Opinion
December 19, 1994
Appeal from the Supreme Court, Queens County (Corrado, J.).
Ordered that the judgment is affirmed.
The court did not deprive the defendant of his right to a public trial when it closed the courtroom during the testimony of undercover police officers. During the Hinton hearings (see, People v Hinton, 31 N.Y.2d 71, cert denied 410 U.S. 911), the undercover officers testified that they had been involved with undercover operations in the vicinity of the defendant's arrest at a specified address in Jamaica, Queens, and continued to work in that area. Both officers further testified that their safety and the safety of fellow police officers, as well as the integrity of ongoing investigations in the vicinity of the defendant's arrest, would be jeopardized if their identities were disclosed.
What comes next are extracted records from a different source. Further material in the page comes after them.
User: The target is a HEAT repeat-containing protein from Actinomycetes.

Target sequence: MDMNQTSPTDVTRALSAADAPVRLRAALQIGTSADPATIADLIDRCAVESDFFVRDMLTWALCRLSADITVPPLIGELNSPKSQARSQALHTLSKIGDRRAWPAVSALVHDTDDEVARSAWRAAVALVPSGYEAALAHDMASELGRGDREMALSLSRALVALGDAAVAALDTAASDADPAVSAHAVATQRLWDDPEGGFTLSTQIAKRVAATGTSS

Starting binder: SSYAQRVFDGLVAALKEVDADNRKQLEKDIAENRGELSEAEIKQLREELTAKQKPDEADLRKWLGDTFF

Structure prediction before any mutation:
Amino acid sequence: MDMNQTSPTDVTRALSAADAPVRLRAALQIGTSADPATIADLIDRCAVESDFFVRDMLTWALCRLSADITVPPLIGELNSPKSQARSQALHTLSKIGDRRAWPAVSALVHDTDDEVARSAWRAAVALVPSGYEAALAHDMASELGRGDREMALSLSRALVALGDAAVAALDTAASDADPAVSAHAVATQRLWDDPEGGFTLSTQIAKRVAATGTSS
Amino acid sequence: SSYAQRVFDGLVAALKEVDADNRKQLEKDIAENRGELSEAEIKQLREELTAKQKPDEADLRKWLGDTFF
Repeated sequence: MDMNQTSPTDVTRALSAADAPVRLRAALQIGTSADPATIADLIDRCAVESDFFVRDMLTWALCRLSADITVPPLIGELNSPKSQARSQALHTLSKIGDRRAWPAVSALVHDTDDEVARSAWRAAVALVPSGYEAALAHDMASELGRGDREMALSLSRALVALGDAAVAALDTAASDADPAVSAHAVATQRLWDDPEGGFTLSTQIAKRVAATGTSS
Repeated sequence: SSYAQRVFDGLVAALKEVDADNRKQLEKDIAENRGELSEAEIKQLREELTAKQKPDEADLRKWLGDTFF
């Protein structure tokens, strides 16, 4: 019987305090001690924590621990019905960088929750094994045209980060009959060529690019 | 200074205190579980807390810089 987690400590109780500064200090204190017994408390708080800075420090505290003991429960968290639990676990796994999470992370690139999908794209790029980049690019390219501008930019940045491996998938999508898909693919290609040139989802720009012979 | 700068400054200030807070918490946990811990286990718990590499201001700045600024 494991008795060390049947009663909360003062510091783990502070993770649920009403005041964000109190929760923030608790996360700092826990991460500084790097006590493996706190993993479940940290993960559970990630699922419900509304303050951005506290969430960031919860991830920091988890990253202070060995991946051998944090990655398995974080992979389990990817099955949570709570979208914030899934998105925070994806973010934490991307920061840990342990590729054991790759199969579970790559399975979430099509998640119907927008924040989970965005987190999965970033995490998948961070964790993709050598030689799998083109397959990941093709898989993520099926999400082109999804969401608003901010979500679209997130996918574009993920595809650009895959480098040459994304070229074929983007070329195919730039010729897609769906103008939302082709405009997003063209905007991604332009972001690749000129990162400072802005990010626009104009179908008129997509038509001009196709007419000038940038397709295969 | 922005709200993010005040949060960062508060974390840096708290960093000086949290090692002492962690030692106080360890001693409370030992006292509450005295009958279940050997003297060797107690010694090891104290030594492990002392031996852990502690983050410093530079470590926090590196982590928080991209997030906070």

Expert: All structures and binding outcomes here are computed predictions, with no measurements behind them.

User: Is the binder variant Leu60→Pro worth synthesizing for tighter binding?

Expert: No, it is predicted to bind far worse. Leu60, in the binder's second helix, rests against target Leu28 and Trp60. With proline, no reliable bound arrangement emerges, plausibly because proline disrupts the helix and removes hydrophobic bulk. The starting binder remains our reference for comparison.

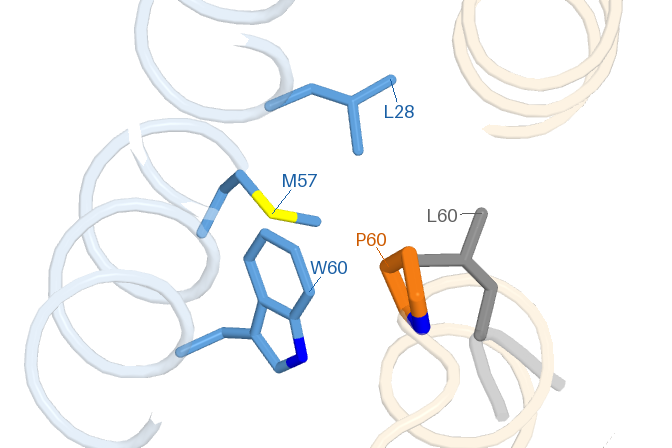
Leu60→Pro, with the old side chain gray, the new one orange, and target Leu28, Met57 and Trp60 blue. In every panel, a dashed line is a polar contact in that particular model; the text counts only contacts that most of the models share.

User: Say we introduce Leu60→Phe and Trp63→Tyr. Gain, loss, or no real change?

Thus, a sufficient link was established between the officers' concern for their safety and their open-court testimony, and the trial court did not improvidently exercise its discretion in closing the courtroom (see, People v Hosien, 204 A.D.2d 658; People v Skinner, 204 A.D.2d 664; People v Thompson, 202 A.D.2d 456; cf., People v Martinez, 82 N.Y.2d 436).
The sentence imposed did not constitute cruel and unusual punishment (see, People v Thompson, 83 N.Y.2d 477; People v Brown, 198 A.D.2d 424; People v Wilson, 190 A.D.2d 835) and, under the circumstances of this case, was neither harsh nor excessive (see, People v Suitte, 90 A.D.2d 80). Joy, J.P., Friedmann, Krausman and Florio, JJ., concur.